* **GOAL OF THE EXERCISE**:
The answer must consist of each line below that contains the word "outcomes", copied in full.
---------- THE DATA ----------
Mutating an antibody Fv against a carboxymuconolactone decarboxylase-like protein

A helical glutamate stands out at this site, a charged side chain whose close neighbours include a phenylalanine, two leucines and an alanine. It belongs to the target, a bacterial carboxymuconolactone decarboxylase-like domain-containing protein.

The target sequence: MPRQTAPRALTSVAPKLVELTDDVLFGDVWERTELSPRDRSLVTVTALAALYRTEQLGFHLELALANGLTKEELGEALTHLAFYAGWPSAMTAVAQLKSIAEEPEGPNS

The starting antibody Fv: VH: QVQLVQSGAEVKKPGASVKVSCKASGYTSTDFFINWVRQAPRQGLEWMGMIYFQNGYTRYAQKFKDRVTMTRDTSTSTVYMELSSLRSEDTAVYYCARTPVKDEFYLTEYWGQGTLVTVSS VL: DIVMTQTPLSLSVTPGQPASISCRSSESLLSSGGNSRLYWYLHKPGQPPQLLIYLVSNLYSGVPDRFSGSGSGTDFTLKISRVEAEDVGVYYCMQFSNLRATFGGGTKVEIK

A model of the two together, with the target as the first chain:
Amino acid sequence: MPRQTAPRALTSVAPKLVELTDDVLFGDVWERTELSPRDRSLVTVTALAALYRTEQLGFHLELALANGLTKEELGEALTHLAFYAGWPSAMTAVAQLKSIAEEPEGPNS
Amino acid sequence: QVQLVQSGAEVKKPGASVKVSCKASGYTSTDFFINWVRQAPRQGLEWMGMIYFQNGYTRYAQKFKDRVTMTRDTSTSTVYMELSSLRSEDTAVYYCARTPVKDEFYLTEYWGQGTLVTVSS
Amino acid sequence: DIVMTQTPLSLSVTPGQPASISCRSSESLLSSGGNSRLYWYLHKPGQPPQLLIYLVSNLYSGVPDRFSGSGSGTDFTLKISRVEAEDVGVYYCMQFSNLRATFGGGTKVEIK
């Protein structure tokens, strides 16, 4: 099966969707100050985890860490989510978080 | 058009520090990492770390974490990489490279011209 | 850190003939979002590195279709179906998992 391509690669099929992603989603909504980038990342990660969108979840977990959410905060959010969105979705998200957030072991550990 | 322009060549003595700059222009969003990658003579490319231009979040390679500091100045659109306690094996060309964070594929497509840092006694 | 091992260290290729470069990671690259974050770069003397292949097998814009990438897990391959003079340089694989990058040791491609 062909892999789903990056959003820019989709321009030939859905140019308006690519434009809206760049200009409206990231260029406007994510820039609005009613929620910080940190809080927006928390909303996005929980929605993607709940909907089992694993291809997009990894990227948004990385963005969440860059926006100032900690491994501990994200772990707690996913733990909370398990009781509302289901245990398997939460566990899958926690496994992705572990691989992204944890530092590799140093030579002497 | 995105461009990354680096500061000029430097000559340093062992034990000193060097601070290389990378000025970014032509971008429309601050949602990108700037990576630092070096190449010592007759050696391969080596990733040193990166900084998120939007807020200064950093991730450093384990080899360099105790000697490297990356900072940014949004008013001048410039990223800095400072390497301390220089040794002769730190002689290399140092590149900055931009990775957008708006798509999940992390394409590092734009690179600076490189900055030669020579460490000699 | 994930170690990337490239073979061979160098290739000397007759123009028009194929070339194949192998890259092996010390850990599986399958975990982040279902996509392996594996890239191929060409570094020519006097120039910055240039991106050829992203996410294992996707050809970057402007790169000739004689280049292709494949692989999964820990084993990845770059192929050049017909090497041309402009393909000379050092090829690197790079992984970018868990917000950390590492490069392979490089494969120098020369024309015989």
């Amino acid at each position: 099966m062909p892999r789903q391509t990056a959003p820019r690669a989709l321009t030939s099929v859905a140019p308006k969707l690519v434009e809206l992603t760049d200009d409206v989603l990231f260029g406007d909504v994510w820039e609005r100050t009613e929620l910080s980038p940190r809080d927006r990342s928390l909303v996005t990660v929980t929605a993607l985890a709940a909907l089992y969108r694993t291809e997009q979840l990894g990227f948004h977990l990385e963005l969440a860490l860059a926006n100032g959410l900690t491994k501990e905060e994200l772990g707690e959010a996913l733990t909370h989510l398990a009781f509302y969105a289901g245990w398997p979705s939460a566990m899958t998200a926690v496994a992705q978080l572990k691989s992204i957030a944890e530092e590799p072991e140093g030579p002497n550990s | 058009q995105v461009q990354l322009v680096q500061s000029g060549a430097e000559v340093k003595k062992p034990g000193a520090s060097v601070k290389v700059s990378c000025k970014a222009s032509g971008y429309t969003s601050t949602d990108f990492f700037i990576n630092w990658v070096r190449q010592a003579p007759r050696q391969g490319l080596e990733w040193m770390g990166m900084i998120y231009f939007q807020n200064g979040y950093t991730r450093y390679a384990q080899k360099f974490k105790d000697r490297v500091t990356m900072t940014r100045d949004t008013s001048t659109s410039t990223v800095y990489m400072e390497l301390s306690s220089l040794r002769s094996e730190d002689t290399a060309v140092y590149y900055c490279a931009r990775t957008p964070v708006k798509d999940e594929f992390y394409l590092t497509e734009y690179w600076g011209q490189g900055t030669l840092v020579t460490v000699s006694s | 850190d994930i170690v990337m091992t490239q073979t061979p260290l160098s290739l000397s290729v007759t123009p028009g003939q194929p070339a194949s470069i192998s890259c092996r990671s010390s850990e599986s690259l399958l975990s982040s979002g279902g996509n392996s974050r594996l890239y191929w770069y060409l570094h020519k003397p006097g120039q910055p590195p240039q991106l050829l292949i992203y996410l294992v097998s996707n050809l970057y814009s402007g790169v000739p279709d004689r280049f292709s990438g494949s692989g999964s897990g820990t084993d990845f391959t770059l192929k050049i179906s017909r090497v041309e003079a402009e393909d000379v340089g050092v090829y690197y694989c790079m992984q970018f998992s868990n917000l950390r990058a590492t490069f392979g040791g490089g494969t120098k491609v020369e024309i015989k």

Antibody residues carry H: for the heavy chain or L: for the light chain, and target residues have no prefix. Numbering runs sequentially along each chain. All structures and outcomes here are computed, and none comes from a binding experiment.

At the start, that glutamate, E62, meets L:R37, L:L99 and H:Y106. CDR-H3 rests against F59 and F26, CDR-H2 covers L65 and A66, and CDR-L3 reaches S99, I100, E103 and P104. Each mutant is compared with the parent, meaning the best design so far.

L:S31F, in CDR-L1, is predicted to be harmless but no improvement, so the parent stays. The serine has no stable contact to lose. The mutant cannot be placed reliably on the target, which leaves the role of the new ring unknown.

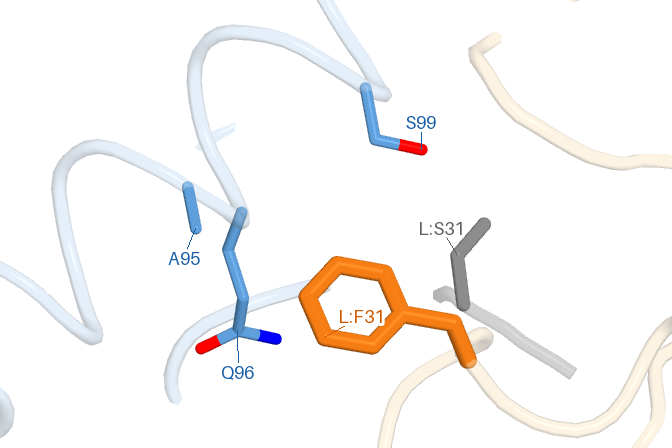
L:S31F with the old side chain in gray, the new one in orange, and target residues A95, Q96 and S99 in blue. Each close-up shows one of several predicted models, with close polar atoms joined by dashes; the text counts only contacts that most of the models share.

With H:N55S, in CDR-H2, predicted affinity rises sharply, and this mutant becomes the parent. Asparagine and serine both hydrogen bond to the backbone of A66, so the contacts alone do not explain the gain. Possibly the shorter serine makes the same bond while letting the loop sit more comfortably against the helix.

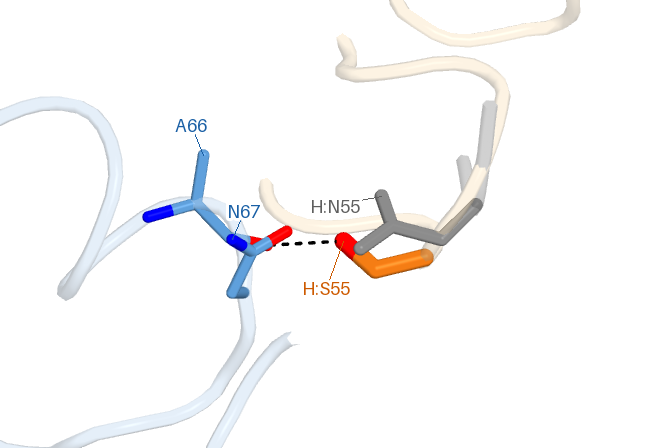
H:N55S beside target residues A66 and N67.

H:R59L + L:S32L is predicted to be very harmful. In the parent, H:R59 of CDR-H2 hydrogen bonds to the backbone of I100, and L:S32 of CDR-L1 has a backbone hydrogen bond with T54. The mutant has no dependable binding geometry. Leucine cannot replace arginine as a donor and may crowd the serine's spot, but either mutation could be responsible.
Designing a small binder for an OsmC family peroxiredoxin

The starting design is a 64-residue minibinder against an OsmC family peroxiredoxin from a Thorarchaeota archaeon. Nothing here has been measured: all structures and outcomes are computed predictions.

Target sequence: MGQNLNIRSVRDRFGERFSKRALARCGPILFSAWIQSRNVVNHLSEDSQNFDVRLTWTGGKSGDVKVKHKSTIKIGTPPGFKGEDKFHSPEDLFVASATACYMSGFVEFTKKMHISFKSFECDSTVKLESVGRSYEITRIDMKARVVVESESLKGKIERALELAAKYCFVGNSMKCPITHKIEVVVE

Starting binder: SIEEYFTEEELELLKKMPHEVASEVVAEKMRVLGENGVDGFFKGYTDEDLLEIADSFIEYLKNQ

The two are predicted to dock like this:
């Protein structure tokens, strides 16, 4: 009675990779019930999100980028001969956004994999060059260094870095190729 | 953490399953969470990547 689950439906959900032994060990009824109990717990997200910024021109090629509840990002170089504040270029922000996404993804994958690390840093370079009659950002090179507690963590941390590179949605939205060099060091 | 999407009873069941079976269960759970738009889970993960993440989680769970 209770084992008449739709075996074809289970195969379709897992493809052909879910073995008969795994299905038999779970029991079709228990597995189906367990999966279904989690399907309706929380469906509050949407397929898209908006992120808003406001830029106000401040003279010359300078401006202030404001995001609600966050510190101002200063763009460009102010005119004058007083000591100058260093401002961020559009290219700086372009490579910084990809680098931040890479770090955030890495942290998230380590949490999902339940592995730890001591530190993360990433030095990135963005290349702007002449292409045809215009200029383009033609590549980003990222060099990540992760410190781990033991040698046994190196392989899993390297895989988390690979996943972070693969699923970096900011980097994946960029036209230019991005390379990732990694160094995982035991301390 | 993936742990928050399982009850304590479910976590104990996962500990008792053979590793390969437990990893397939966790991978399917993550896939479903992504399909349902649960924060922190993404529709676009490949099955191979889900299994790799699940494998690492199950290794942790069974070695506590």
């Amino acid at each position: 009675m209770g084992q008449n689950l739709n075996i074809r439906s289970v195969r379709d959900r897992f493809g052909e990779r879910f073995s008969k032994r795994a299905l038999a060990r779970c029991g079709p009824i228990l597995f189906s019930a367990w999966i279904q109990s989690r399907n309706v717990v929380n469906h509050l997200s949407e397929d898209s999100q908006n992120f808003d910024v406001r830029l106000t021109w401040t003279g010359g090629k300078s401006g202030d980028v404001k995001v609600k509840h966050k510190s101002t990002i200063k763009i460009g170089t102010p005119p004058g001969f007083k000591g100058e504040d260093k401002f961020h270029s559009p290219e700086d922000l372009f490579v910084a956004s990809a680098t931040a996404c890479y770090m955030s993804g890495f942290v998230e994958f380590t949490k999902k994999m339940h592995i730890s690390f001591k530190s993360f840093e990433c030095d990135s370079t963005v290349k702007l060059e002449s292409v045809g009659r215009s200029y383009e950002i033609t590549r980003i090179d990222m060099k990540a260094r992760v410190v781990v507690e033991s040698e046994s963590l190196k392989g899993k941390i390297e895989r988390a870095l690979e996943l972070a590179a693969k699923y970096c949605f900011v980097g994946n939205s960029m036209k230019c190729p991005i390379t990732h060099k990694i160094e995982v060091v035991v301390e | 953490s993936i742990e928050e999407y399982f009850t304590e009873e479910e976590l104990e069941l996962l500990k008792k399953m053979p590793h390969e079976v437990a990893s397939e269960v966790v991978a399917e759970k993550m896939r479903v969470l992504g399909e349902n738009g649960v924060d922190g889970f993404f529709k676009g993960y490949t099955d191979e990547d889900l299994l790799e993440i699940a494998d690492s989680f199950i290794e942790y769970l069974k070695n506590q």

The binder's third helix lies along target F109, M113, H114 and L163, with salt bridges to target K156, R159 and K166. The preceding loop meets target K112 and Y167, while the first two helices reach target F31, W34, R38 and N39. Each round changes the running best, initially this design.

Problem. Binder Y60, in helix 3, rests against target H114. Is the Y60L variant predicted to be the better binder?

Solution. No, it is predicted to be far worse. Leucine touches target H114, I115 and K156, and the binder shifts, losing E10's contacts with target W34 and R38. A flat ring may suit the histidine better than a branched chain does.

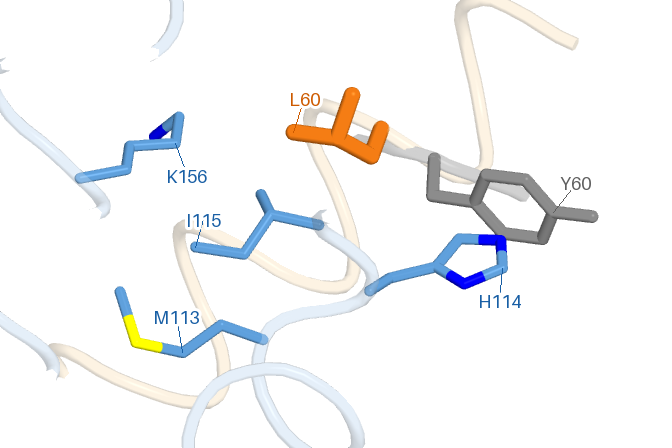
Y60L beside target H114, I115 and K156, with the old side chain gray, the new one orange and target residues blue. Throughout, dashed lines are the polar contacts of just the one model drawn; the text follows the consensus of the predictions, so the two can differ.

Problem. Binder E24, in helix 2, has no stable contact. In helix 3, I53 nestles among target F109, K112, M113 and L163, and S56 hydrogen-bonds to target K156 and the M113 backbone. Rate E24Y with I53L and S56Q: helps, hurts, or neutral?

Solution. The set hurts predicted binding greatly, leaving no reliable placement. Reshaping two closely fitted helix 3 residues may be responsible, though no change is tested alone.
----------
* **OUTPUT OF THE EXERCISE**:
Antibody residues carry H: for the heavy chain or L: for the light chain, and target residues have no prefix. Numbering runs sequentially along each chain. All structures and outcomes here are computed, and none comes from a binding experiment.
The starting design is a 64-residue minibinder against an OsmC family peroxiredoxin from a Thorarchaeota archaeon. Nothing here has been measured: all structures and outcomes are computed predictions.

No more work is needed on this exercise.